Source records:
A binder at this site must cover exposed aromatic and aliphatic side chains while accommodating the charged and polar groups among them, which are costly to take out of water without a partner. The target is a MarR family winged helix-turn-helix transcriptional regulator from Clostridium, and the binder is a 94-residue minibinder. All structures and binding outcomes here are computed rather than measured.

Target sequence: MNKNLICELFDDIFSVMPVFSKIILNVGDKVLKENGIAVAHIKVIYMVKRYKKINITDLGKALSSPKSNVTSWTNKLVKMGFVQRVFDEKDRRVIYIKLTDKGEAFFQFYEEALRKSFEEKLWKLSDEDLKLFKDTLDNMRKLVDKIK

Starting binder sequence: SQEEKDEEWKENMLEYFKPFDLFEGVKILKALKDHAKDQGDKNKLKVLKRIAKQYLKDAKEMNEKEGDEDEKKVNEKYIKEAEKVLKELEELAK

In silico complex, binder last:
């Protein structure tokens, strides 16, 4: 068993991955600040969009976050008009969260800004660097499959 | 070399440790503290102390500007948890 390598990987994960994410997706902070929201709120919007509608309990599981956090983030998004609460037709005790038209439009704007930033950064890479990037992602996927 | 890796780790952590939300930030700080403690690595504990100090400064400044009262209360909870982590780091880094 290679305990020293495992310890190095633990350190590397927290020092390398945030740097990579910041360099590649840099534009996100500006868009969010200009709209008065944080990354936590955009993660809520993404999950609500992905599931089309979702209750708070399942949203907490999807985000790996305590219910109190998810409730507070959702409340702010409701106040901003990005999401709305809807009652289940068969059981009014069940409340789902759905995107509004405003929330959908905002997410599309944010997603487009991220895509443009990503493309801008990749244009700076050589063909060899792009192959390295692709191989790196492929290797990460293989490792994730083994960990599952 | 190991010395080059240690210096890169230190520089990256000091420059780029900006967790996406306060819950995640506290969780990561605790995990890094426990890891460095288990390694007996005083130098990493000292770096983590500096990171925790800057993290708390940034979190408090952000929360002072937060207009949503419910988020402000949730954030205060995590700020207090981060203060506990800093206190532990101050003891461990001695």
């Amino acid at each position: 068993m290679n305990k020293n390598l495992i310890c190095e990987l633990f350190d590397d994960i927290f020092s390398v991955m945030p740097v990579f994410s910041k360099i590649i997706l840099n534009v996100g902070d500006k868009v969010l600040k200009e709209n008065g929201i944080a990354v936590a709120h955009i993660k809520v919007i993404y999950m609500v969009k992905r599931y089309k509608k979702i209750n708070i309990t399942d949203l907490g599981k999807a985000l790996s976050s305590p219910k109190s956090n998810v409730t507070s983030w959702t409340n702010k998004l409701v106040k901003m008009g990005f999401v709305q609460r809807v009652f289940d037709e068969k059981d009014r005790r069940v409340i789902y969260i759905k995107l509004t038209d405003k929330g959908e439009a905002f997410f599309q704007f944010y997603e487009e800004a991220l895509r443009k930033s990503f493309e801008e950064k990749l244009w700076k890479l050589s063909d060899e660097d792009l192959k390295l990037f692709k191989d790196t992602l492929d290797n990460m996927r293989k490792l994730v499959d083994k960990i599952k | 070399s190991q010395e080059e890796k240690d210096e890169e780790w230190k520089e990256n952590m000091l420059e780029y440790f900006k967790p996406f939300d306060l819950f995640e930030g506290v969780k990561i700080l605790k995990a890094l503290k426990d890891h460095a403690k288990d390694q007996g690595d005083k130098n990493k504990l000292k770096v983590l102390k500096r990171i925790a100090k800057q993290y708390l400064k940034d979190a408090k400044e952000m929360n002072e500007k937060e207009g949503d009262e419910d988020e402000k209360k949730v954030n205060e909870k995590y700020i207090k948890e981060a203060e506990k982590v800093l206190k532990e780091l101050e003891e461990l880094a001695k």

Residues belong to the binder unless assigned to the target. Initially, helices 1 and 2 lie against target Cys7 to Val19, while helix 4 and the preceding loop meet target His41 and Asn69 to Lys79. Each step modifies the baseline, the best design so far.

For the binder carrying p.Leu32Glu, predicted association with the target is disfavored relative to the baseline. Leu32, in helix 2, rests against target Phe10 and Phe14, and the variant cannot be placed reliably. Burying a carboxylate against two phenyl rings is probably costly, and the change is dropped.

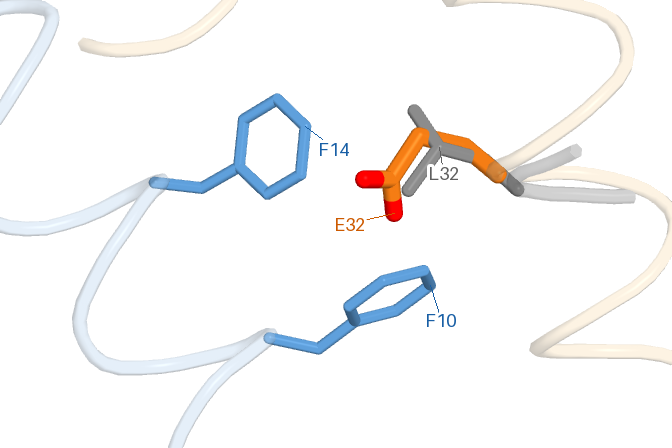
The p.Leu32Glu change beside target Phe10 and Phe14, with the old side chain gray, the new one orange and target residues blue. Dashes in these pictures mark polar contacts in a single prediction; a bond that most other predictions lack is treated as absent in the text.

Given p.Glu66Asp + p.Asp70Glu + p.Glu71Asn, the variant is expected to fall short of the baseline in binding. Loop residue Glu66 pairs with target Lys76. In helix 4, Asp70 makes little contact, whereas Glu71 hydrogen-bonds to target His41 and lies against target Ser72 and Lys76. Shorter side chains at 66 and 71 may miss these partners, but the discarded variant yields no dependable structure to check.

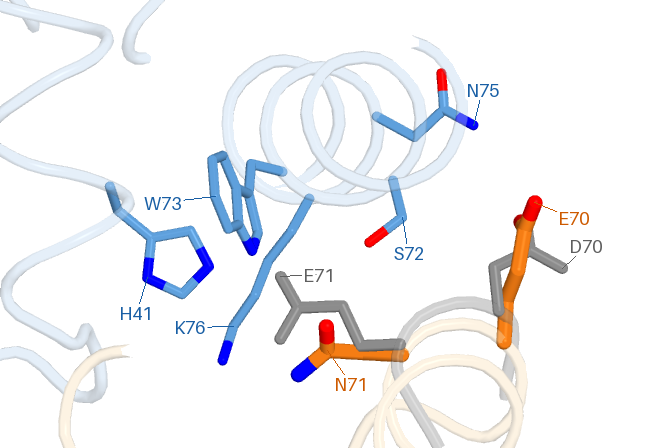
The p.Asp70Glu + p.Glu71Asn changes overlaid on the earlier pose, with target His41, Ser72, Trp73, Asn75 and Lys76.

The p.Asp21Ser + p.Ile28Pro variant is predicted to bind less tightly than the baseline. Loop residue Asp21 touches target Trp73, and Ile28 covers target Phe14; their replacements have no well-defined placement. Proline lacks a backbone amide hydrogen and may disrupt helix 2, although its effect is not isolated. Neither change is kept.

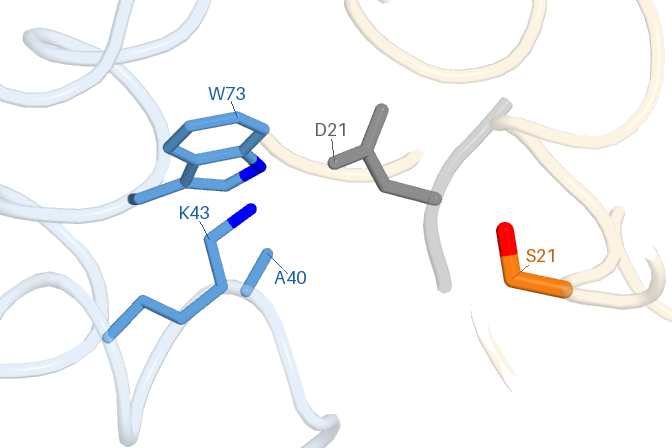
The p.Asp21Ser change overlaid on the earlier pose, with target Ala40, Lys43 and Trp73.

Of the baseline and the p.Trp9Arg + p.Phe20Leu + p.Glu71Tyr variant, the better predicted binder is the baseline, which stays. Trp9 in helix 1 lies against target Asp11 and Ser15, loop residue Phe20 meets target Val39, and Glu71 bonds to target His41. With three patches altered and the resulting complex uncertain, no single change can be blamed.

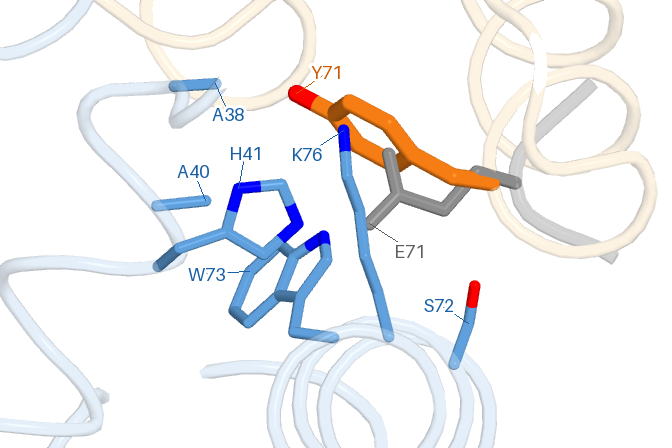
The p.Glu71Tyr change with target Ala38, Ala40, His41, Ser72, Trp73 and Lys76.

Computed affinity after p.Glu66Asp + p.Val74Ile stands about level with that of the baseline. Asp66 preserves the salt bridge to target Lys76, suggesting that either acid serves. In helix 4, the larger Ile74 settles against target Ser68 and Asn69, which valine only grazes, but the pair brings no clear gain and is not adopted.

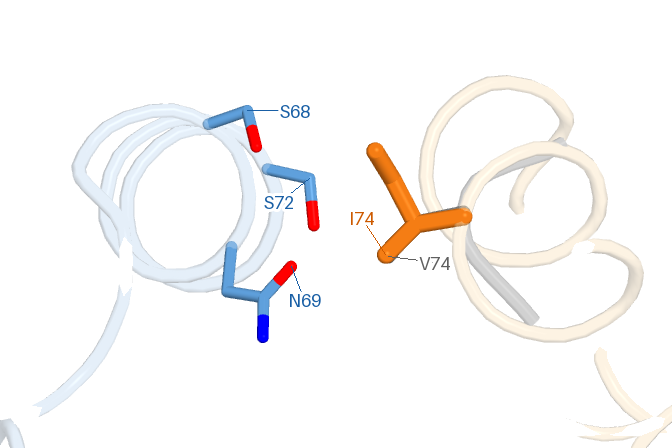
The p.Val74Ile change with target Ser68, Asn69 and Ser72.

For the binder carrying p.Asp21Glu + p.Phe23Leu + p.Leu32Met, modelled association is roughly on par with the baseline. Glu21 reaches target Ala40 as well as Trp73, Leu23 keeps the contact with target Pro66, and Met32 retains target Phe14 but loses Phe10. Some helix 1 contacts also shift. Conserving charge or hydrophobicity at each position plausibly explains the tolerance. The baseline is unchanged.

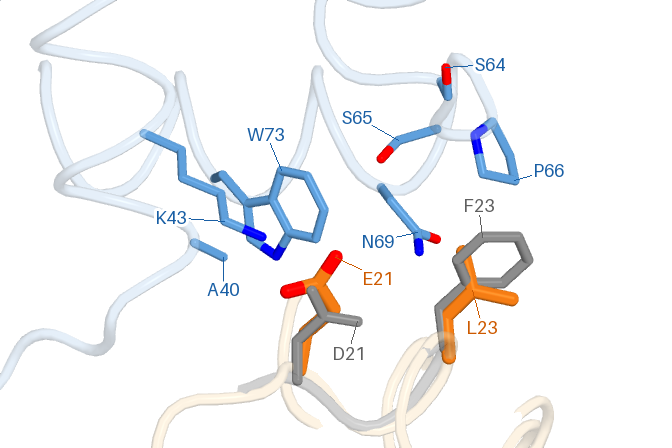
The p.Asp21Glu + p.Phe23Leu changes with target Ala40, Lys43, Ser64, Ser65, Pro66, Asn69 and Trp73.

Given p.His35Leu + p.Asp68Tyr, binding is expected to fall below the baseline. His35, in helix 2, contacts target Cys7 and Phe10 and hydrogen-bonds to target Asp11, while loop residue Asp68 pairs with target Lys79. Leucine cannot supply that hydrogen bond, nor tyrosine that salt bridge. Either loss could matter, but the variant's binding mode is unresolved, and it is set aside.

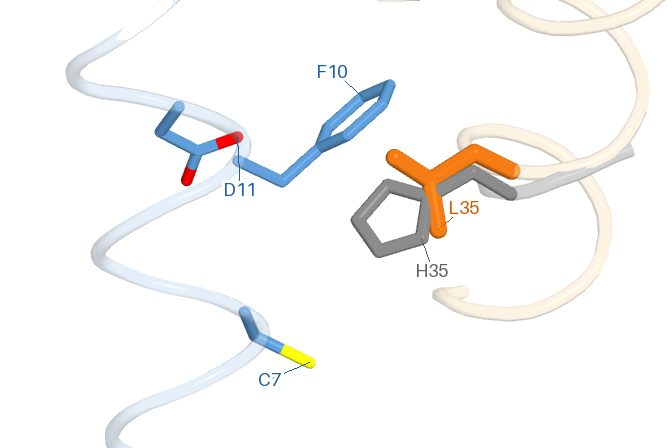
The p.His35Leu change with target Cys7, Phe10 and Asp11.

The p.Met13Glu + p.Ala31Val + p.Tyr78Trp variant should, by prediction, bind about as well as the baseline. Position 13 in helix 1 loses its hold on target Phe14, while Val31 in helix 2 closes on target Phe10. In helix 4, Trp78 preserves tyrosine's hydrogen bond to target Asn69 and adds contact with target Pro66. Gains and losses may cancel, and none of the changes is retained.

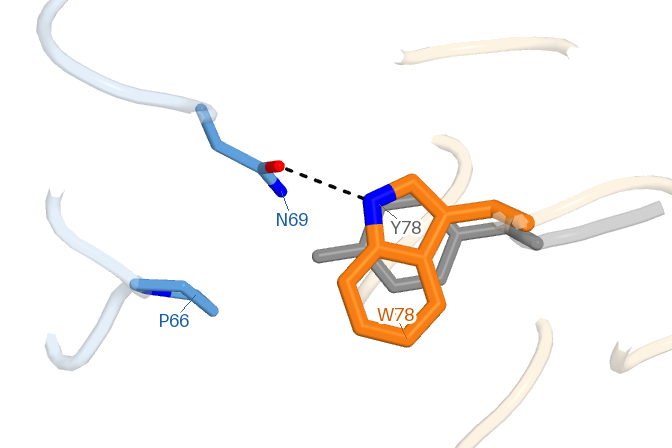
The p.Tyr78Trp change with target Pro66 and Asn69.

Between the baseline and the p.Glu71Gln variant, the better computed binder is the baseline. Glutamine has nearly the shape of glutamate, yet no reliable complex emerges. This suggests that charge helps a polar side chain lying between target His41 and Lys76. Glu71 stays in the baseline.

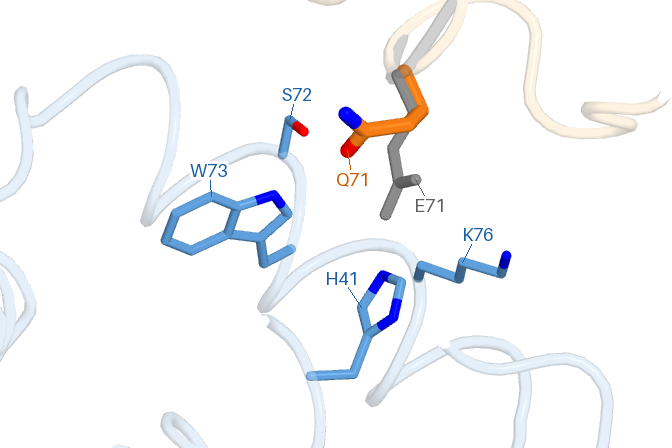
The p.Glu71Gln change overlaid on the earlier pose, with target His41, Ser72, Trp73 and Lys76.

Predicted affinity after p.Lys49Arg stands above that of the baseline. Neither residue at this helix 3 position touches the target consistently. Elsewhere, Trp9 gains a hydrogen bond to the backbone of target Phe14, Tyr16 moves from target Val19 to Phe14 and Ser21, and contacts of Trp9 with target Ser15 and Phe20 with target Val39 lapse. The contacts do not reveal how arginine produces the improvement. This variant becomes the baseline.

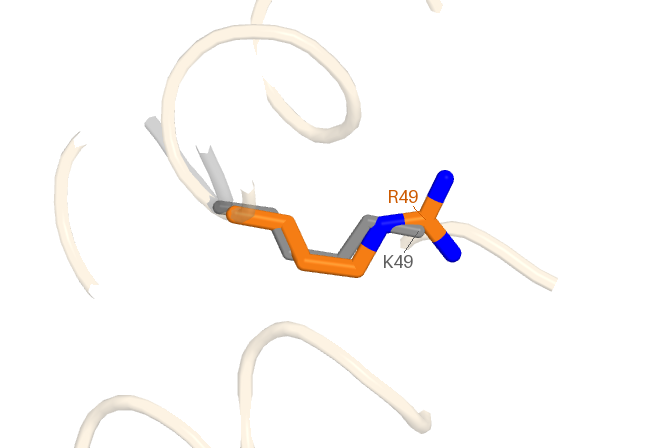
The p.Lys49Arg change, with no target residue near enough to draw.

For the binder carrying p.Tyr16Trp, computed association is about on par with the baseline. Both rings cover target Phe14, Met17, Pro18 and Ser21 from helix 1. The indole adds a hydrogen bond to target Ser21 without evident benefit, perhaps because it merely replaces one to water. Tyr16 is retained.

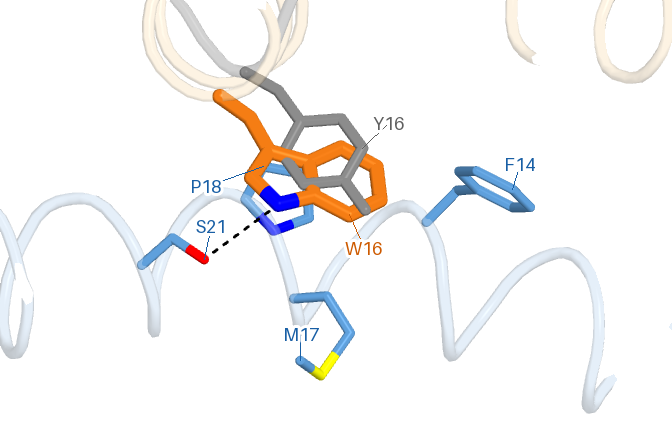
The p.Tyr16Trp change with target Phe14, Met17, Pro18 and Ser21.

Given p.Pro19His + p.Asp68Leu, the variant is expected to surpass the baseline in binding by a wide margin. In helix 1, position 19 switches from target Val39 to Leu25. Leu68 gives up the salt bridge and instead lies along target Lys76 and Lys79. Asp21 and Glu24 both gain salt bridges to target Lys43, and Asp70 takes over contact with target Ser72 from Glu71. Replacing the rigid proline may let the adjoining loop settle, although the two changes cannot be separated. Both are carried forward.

### Task
The stretch to restate runs from the line above containing "The p.Tyr78Trp change" through the line containing "The p.Lys49Arg change, with". Copy it word for word, ends included, without pictures.

### Solution
The p.Tyr78Trp change with target Pro66 and Asn69.

Between the baseline and the p.Glu71Gln variant, the better computed binder is the baseline. Glutamine has nearly the shape of glutamate, yet no reliable complex emerges. This suggests that charge helps a polar side chain lying between target His41 and Lys76. Glu71 stays in the baseline.

The p.Glu71Gln change overlaid on the earlier pose, with target His41, Ser72, Trp73 and Lys76.

Predicted affinity after p.Lys49Arg stands above that of the baseline. Neither residue at this helix 3 position touches the target consistently. Elsewhere, Trp9 gains a hydrogen bond to the backbone of target Phe14, Tyr16 moves from target Val19 to Phe14 and Ser21, and contacts of Trp9 with target Ser15 and Phe20 with target Val39 lapse. The contacts do not reveal how arginine produces the improvement. This variant becomes the baseline.

The p.Lys49Arg change, with no target residue near enough to draw.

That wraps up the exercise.